--- START ---
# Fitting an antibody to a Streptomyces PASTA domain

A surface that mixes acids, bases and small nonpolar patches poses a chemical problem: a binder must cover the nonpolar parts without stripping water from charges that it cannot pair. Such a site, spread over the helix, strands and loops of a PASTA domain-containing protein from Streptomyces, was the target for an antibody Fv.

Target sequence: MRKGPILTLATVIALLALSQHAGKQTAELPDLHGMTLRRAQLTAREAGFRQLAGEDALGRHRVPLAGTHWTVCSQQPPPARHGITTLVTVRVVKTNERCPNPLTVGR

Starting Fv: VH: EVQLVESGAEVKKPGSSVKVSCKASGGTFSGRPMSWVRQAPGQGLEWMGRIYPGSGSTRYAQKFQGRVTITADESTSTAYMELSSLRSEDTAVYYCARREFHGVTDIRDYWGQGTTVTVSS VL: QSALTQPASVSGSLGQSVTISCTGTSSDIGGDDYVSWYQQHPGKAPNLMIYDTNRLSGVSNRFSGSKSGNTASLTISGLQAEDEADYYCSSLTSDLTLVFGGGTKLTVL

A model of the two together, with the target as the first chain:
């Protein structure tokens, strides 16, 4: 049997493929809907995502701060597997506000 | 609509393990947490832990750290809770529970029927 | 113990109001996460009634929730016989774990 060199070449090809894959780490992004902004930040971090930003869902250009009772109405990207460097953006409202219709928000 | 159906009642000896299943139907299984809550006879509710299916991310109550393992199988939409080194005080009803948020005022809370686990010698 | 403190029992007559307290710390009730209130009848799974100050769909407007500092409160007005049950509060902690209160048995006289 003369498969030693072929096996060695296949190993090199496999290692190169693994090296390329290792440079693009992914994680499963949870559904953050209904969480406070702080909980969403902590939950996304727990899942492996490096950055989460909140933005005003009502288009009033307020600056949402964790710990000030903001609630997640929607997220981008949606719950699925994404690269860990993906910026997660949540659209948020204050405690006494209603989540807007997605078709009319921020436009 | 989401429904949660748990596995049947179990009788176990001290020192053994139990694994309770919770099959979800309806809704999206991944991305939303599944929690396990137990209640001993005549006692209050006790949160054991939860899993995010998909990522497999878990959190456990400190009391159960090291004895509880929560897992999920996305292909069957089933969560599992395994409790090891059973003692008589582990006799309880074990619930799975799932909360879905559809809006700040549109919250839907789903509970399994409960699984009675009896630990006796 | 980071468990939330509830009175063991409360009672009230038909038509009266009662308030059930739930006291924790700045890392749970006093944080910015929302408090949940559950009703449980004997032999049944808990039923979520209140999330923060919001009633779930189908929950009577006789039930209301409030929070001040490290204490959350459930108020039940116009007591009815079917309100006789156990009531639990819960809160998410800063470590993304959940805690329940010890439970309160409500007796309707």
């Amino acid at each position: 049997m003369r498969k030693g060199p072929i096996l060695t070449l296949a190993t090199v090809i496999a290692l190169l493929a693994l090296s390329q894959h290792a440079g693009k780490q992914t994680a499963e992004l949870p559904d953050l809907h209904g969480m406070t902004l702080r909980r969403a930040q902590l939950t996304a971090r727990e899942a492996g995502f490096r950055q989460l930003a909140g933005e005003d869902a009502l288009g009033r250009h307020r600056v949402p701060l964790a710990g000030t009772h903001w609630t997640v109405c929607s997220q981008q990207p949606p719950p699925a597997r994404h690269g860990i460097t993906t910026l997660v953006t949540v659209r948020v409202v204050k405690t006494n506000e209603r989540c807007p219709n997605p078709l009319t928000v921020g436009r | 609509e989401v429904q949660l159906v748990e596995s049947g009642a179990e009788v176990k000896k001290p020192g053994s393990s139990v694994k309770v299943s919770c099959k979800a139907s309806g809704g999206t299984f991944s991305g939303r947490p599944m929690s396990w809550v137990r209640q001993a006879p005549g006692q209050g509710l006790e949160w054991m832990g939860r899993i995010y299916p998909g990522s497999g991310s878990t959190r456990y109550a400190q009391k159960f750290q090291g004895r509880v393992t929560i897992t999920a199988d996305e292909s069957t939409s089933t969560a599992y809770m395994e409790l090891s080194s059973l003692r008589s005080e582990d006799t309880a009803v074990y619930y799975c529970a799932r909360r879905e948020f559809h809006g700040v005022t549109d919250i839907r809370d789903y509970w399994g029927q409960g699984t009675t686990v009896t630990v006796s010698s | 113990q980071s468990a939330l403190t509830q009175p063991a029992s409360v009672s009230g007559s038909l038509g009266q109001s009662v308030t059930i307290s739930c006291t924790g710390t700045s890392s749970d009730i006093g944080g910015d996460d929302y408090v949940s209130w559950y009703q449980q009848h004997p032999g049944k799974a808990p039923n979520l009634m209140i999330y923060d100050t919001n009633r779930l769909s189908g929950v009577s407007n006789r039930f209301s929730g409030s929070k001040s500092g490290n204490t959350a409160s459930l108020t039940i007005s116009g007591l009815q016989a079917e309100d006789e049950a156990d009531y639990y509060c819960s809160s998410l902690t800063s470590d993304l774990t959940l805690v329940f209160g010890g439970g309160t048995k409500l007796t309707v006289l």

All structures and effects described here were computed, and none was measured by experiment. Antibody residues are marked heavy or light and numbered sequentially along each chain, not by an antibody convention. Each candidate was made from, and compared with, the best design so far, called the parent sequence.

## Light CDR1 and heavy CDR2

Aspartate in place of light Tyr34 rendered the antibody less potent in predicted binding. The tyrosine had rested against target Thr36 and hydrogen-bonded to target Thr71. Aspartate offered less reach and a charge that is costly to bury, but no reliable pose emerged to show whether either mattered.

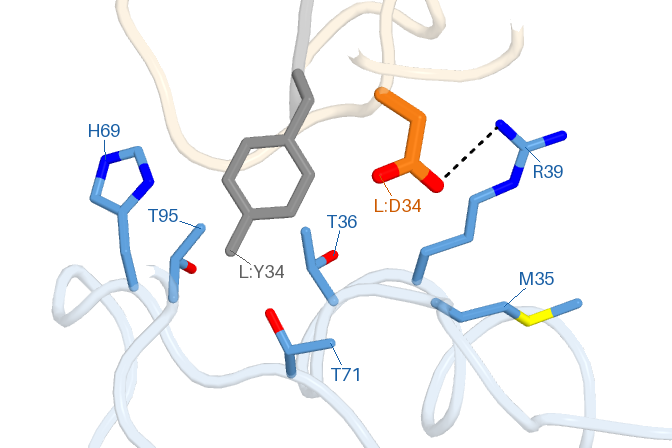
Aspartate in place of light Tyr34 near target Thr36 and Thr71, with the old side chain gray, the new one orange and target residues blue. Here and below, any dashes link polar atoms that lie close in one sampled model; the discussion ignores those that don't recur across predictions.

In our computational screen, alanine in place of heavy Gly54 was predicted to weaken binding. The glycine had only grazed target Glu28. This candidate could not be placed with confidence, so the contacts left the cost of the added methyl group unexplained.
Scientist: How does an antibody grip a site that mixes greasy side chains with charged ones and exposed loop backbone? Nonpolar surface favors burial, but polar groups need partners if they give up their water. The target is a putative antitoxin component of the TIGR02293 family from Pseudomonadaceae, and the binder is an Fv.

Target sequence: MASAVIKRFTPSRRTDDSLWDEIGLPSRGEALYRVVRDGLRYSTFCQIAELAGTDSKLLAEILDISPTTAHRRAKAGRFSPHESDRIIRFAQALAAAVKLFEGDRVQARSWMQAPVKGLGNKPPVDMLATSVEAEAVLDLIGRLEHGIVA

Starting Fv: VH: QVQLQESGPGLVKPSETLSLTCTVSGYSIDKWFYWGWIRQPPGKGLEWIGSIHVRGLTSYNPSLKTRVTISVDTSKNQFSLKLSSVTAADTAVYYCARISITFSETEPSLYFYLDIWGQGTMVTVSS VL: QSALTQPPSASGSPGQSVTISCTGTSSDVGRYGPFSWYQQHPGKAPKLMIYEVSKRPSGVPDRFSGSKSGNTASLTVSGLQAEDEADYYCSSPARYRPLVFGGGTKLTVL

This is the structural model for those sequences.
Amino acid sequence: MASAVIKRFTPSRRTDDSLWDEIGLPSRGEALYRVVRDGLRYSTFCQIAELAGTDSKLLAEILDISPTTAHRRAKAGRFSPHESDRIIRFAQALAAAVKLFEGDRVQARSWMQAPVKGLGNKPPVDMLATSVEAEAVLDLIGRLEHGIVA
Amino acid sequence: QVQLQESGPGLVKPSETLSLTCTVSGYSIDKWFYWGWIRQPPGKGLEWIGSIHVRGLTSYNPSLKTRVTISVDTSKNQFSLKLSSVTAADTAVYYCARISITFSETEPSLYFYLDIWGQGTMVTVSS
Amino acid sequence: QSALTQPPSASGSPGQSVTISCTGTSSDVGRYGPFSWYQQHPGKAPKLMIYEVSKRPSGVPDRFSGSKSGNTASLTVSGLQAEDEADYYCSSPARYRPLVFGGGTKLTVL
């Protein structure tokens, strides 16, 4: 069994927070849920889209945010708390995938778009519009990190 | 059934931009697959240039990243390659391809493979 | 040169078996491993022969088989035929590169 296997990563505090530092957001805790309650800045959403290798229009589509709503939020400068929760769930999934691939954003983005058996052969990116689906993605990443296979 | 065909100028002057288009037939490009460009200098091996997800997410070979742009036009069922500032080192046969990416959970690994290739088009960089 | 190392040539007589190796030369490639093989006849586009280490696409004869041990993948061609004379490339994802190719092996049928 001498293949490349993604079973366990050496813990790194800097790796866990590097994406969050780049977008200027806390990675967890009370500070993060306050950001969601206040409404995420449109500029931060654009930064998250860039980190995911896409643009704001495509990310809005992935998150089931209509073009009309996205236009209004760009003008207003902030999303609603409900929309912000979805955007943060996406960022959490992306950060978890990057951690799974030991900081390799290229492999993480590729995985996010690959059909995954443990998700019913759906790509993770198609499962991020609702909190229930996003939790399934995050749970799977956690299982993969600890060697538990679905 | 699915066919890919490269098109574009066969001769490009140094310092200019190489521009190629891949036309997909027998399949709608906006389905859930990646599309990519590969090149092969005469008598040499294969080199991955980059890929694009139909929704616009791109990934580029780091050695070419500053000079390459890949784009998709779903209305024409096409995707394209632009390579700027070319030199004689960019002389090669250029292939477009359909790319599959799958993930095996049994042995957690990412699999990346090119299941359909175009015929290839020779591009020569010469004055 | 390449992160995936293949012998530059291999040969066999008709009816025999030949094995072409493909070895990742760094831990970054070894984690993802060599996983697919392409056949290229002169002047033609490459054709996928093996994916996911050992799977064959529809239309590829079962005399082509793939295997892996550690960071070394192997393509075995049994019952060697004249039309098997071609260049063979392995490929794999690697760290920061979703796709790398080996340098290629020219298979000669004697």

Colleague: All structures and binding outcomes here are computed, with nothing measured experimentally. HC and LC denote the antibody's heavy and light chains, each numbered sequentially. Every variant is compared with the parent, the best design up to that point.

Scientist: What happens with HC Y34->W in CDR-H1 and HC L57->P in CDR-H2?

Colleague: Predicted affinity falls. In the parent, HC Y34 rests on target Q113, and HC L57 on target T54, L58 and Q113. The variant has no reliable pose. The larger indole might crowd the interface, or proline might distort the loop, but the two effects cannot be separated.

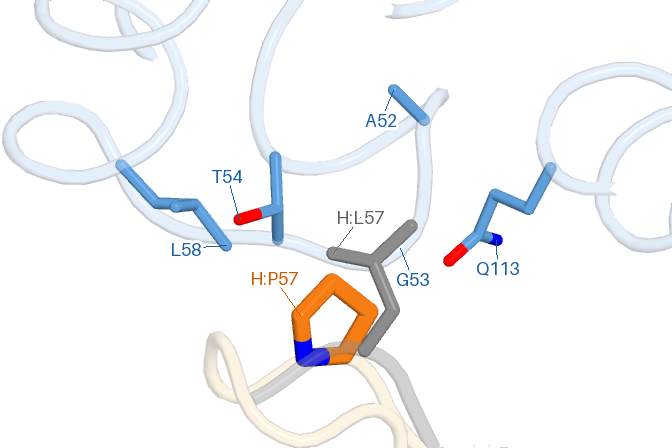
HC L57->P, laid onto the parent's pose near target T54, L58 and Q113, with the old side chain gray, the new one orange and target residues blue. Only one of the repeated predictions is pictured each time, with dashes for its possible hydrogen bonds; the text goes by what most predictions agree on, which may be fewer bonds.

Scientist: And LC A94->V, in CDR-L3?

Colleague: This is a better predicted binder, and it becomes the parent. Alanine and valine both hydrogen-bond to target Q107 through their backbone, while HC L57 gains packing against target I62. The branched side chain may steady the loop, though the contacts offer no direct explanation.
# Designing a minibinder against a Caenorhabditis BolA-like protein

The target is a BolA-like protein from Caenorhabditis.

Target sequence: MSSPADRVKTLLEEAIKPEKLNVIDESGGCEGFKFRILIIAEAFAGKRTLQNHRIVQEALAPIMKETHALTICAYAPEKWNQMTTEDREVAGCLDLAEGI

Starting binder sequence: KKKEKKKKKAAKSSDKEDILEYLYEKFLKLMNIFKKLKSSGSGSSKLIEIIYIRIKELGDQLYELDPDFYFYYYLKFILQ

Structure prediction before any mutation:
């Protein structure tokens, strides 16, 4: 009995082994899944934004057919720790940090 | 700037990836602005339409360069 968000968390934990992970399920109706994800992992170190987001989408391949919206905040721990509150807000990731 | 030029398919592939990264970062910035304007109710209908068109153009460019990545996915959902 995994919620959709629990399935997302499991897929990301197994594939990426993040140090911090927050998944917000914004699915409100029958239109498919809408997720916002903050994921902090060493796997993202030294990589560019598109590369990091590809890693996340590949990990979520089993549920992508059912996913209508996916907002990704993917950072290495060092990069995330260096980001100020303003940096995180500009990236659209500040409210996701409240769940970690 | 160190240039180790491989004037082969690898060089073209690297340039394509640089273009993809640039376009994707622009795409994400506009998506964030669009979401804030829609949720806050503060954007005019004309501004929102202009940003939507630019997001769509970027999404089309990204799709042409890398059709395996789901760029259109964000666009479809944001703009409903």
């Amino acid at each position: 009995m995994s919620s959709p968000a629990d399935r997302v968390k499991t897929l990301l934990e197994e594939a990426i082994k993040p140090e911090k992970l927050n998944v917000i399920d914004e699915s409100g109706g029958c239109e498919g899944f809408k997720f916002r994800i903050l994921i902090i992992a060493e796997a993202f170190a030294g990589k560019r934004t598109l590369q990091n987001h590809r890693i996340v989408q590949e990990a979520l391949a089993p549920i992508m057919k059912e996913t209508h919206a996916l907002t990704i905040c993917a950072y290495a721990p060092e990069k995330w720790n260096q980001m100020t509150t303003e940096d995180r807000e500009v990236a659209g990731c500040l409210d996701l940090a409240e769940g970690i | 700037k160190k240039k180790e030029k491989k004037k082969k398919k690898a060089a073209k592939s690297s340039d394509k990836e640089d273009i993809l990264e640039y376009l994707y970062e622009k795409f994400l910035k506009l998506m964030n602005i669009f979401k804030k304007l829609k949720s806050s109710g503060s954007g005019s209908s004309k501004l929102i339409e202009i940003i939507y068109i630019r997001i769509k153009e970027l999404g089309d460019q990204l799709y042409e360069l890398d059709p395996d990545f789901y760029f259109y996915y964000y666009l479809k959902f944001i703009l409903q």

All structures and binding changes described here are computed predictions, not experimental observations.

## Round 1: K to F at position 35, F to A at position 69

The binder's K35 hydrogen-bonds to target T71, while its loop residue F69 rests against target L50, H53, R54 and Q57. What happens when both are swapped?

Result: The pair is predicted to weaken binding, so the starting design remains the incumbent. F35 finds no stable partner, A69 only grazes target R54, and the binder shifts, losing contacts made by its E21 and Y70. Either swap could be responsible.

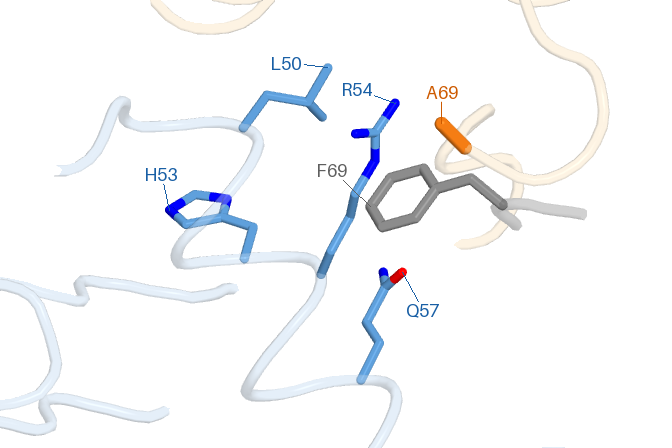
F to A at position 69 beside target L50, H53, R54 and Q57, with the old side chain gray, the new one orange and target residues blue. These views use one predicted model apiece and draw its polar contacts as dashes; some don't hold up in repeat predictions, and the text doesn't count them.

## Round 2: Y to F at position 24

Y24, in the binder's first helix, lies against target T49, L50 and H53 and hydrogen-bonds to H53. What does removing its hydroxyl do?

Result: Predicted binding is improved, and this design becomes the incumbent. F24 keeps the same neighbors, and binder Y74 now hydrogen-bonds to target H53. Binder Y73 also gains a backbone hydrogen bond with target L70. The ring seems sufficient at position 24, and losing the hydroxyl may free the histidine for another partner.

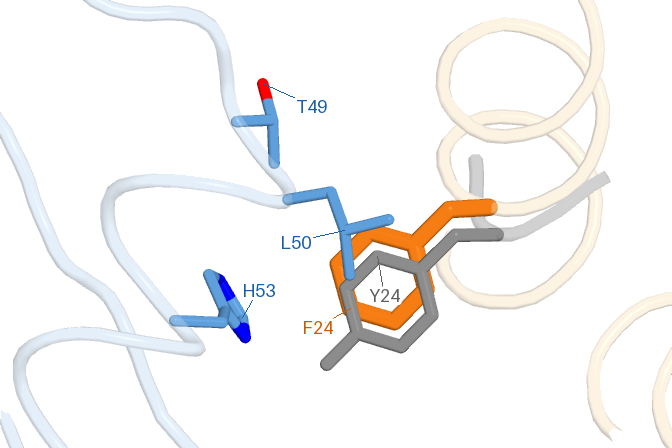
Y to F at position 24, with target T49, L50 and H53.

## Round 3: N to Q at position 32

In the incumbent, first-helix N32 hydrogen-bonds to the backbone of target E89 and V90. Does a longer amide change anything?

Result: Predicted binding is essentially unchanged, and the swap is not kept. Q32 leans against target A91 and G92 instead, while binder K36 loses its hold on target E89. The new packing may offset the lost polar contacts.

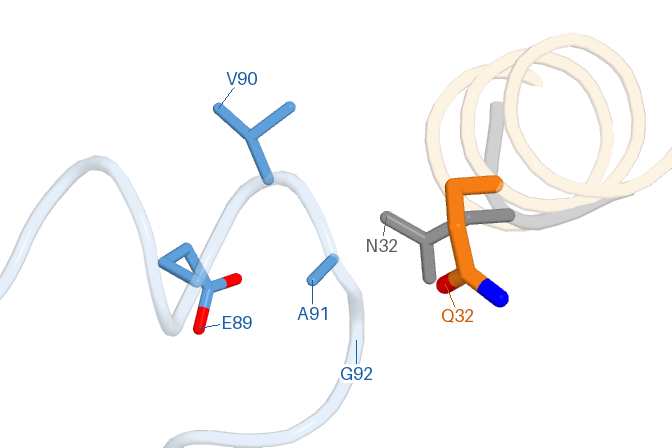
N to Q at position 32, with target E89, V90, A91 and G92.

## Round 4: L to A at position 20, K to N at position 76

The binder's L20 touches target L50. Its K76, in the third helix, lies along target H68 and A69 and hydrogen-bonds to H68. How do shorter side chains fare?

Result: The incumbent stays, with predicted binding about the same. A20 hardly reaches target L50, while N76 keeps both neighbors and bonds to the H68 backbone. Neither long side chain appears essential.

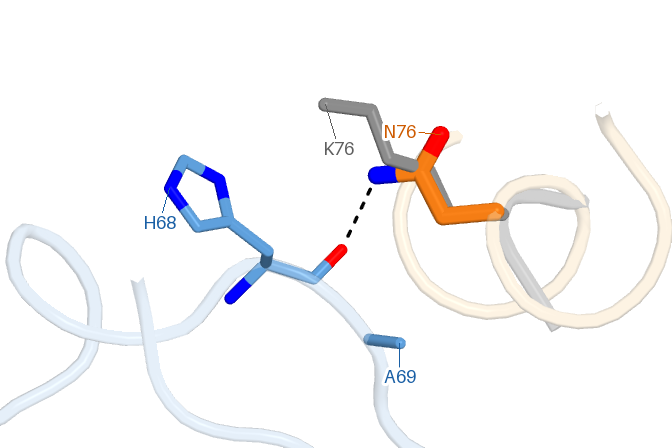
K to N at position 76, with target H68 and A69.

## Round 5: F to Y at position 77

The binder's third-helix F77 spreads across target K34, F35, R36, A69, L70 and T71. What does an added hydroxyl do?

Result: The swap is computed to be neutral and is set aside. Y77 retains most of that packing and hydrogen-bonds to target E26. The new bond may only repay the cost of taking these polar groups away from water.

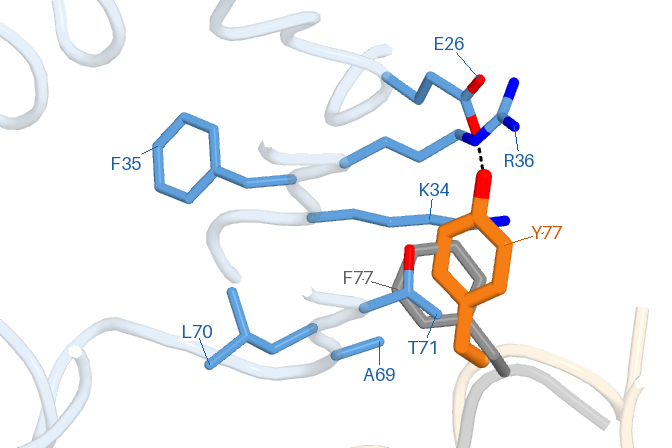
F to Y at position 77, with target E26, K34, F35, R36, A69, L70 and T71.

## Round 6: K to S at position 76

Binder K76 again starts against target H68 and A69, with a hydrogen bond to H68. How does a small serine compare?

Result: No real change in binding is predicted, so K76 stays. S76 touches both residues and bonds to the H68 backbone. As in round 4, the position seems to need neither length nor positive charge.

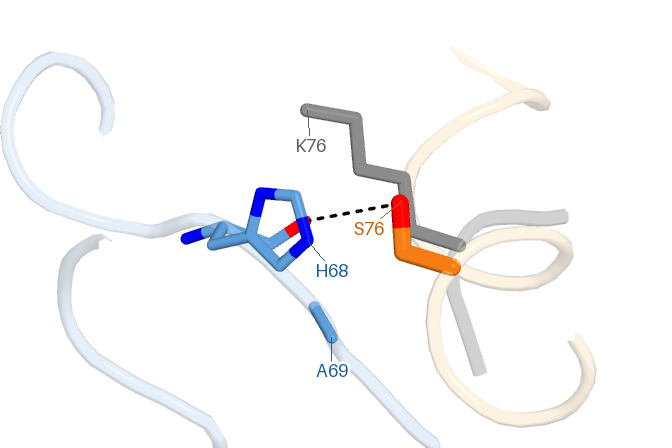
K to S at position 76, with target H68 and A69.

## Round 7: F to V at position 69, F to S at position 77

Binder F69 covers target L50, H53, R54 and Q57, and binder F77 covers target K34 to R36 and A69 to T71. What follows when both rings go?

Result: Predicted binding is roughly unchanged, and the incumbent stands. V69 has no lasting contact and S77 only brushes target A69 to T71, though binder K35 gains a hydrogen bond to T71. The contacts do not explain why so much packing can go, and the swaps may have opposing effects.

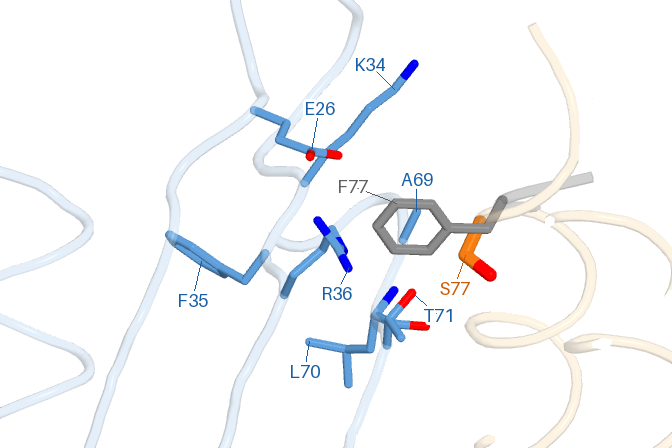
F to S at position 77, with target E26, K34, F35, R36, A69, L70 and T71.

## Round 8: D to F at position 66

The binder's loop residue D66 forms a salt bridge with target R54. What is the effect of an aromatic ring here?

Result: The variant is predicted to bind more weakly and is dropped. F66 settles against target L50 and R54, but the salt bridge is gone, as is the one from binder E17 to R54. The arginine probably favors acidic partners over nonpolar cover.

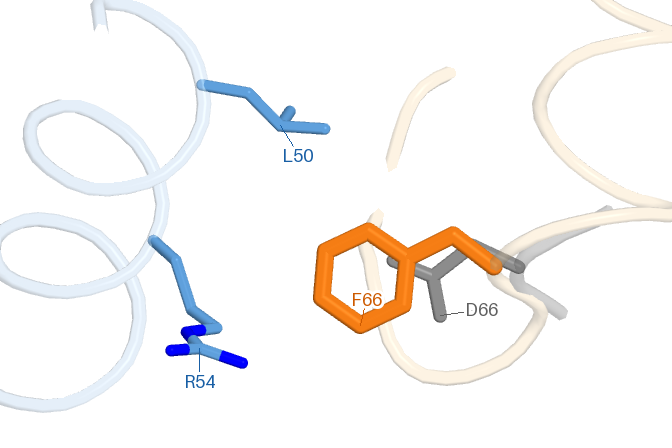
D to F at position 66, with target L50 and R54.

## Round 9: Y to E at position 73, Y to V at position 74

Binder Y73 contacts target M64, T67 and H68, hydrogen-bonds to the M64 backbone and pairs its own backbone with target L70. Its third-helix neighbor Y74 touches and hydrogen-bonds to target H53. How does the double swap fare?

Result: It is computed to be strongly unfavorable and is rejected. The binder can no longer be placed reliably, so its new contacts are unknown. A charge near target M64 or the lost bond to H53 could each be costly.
--- END ---
> _TRY IT_: In the listing above, find the line with "## Round 7: F" and the line with "## Round 9: Y". Set down both and every line between them, minus the pictures.

> _ANSWER_:
## Round 7: F to V at position 69, F to S at position 77

Binder F69 covers target L50, H53, R54 and Q57, and binder F77 covers target K34 to R36 and A69 to T71. What follows when both rings go?

Result: Predicted binding is roughly unchanged, and the incumbent stands. V69 has no lasting contact and S77 only brushes target A69 to T71, though binder K35 gains a hydrogen bond to T71. The contacts do not explain why so much packing can go, and the swaps may have opposing effects.

F to S at position 77, with target E26, K34, F35, R36, A69, L70 and T71.

## Round 8: D to F at position 66

The binder's loop residue D66 forms a salt bridge with target R54. What is the effect of an aromatic ring here?

Result: The variant is predicted to bind more weakly and is dropped. F66 settles against target L50 and R54, but the salt bridge is gone, as is the one from binder E17 to R54. The arginine probably favors acidic partners over nonpolar cover.

D to F at position 66, with target L50 and R54.

## Round 9: Y to E at position 73, Y to V at position 74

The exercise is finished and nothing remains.